Consider what happens if you start the sum at $p=0$ instead. Try to think of a combinatorial problem that the summation answers

Example combinatorial problem:

"Suppose I have $n$ distinctly labeled balls, all originally painted white. In how many ways can I paint them either as white, pink, and/or pink with blue polka dots?" If you approach the problem directly? If you approach the problem by applying a layer of pink paint to some number of them, and of those painted pink applying a layer of polka dots on top to some. Now, modify the problem so as to ensure you have at least some polka dotted balls at the end to account for starting the sum at $p=1$ instead of at $p=0$.

$~$

Approaching indirectly:

Break into cases, picking how many will be polkadotted in the end, noting it must be at least one. Break into cases based on how many need a pink layer of paint. Pick which get a layer of pink paint and of those pick which further get polkadots. This gives $\sum\limits_{p=1}^n\sum\limits_{q=p}^n\binom{n}{q}\binom{q}{p}$

Approaching directly:

To each ball assign as either white, pink, or polkadotted. Remove from the count the scenario of all exclusively being white and/or pink. $3^n-2^n$

$~$

Finding an $n$ that works

$3^5-2^5 = 211$

Answer 2

We are looking for $n$ which are solutions to \begin{align*} \color{blue}{\sum_{p=1}^n\sum_{q=p}^n\binom{n}{q}\binom{q}{p}=211}\tag{1} \end{align*}

Here is a starter. We can considerably simplify the binomial sum which makes it easier to look for solutions $n$.

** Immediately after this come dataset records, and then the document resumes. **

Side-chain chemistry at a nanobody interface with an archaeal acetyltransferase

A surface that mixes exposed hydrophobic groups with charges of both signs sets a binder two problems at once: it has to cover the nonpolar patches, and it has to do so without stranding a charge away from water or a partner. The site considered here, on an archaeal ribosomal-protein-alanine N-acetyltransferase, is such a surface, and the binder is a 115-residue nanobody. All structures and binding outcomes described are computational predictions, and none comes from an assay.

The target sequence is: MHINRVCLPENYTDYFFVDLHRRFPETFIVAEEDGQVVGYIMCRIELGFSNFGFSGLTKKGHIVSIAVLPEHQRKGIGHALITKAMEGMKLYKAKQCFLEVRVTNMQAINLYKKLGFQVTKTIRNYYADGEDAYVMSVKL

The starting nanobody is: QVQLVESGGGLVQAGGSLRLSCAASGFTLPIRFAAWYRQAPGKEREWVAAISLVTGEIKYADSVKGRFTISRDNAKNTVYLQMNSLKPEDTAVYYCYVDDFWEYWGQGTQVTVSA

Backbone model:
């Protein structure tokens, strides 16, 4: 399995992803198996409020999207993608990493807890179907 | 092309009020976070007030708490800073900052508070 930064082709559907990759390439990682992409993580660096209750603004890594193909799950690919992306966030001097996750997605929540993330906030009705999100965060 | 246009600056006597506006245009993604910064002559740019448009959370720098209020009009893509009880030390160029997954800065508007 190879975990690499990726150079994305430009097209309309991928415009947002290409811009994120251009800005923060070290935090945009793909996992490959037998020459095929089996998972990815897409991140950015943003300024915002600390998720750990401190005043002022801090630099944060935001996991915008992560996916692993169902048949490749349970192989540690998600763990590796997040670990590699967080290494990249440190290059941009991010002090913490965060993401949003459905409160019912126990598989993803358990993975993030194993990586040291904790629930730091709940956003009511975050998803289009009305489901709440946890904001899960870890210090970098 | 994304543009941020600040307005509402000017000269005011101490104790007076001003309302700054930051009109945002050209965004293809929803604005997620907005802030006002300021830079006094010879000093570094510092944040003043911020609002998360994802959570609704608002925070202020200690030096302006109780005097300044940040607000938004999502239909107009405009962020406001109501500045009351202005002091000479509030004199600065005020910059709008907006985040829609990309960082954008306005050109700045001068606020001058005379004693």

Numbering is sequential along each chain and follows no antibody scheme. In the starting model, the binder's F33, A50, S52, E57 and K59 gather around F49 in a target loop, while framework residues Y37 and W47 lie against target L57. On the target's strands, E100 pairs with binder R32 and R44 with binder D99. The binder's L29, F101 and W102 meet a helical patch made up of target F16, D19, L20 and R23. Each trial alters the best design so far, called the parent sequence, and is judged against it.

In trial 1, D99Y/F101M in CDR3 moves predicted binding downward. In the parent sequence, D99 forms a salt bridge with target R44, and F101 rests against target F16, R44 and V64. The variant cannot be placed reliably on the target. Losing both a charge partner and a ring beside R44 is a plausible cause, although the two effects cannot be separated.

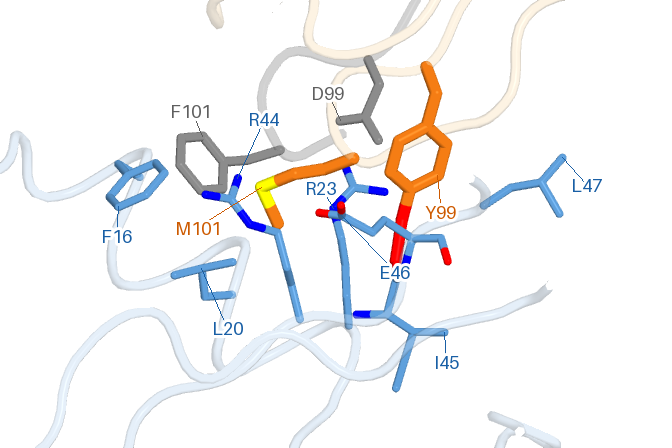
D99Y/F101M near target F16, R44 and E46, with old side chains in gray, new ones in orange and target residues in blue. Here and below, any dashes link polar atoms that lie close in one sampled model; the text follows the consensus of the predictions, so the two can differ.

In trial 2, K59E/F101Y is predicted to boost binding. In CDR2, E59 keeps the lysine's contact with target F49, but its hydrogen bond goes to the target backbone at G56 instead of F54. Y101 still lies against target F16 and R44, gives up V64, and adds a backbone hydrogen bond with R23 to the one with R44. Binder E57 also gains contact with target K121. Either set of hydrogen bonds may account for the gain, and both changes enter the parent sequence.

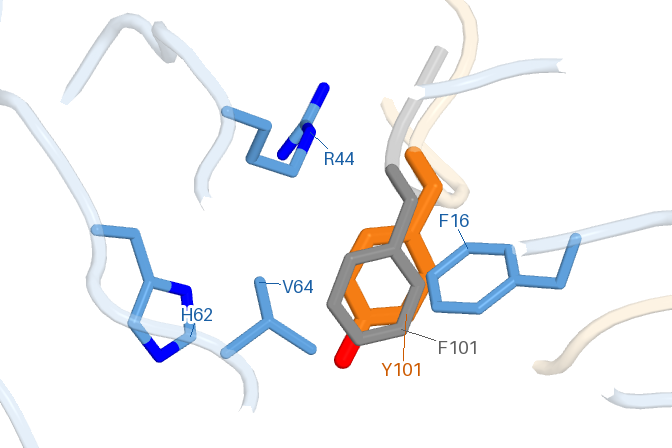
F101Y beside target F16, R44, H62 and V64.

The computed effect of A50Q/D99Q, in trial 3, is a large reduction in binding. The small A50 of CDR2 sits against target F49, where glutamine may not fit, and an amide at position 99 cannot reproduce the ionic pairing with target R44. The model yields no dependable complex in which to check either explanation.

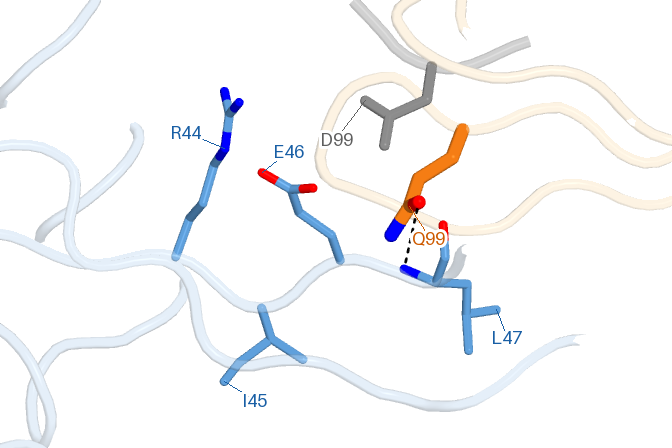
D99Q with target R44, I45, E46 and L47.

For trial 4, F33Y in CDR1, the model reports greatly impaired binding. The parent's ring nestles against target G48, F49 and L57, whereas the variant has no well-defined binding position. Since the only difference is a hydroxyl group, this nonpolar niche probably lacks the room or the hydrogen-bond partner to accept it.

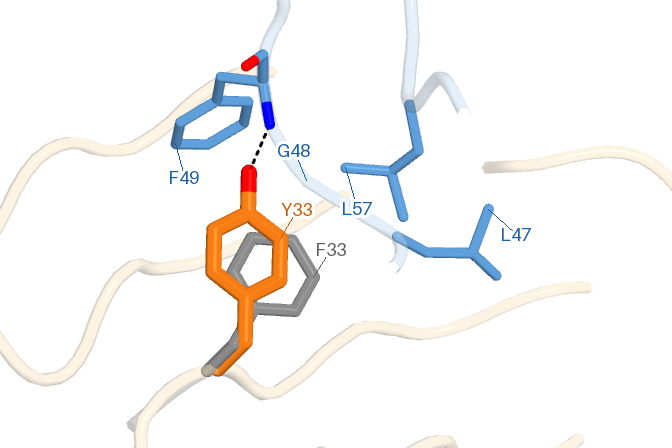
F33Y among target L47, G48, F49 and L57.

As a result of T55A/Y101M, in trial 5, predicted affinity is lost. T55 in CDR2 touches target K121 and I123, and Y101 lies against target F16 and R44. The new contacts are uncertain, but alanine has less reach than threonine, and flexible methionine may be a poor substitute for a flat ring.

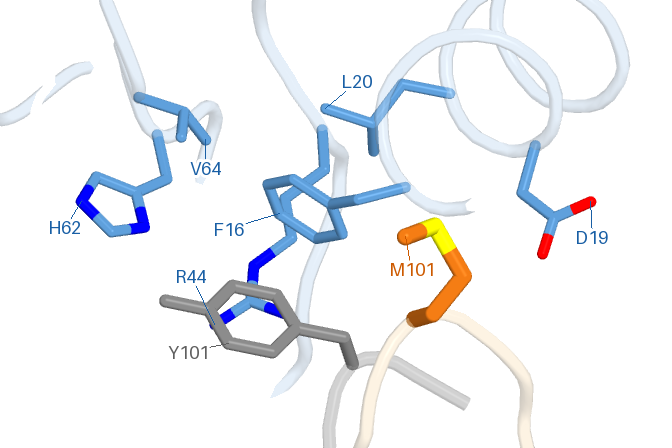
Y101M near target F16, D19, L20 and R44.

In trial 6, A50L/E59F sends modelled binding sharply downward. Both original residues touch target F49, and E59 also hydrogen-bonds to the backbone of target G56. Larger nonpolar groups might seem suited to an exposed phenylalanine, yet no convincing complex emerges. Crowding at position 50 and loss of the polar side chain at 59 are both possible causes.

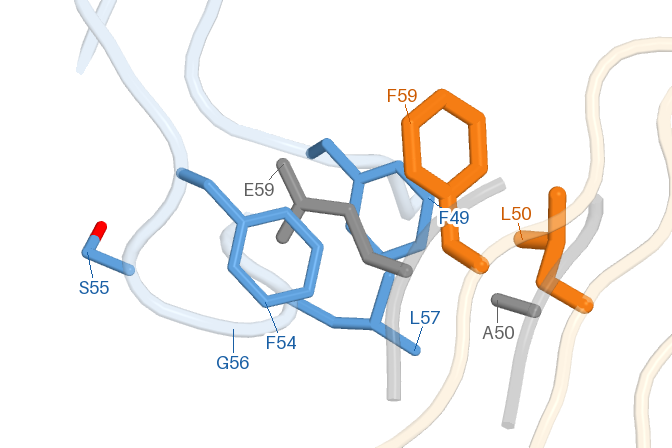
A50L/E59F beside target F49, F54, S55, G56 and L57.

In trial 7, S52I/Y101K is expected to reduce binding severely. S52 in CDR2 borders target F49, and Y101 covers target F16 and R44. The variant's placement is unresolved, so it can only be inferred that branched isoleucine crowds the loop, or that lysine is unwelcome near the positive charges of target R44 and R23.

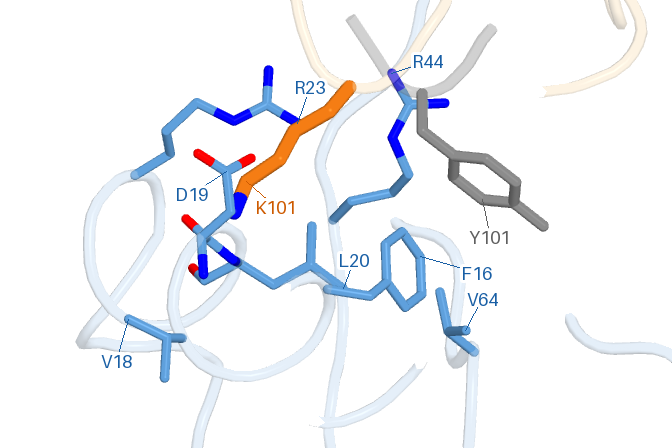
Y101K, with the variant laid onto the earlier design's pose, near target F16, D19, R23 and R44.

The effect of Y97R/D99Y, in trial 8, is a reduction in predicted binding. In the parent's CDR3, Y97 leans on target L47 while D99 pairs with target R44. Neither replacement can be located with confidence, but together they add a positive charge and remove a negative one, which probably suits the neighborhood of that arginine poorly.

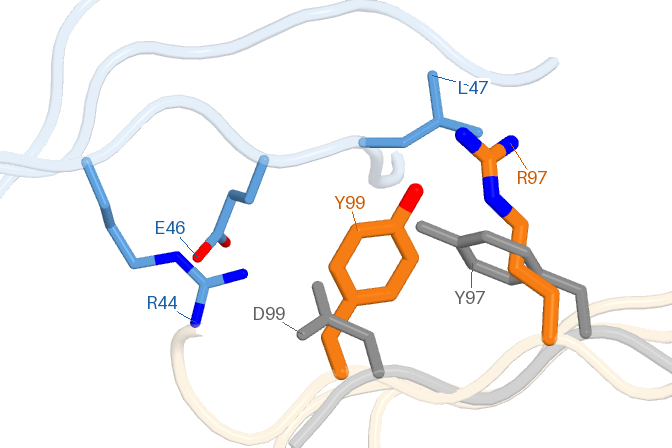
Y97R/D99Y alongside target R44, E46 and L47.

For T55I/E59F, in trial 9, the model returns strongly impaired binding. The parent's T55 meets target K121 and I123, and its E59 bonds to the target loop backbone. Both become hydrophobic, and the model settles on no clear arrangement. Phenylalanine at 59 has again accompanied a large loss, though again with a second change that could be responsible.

We obtain \begin{align*} \color{blue}{\sum_{p=1}^n}\color{blue}{\sum_{q=p}^n\binom{n}{q}\binom{q}{p}} &=\sum_{p=1}^n\binom{n}{p}\sum_{q=p}^n\binom{n-p}{q-p}\tag{2}\\ &=\sum_{p=1}^n\binom{n}{p}\sum_{q=0}^{n-p}\binom{n-p}{q}\tag{3}\\ &=\sum_{p=1}^n\binom{n}{p}2^{n-p}\tag{4}\\ &=\sum_{p=0}^n\binom{n}{p}2^{n-p}-2^n\tag{5}\\ &\,\,\color{blue}{=3^n-2^n}\tag{6} \end{align*} Now we have simplified (1) to the equation \begin{align*} \color{blue}{3^n-2^n=211} \end{align*} which can be checked for small $n$.

Comment:

• In (2) we use the binomial identity \begin{align*} \binom{n}{q}\binom{q}{p}&=\frac{n!}{q!(n-q)!}\,\frac{q!}{p!(q-p)!}\\ &=\frac{n!}{p!(n-p)!}\,\frac{(n-p)!}{(n-q)!(q-p)!}=\binom{n}{p}\binom{n-p}{n-q} \end{align*}

• In (3) we shift the index of the inner sum and start with $q=0$. We compensate this by substituting in the summand $q\to q+p$.

• In (4) we apply the binomial theorem to the inner sum.

• In (5) we add the term with index $p=0$ and subtract $2^n$ for compensation.

• in (6) we apply the binomial theorem again.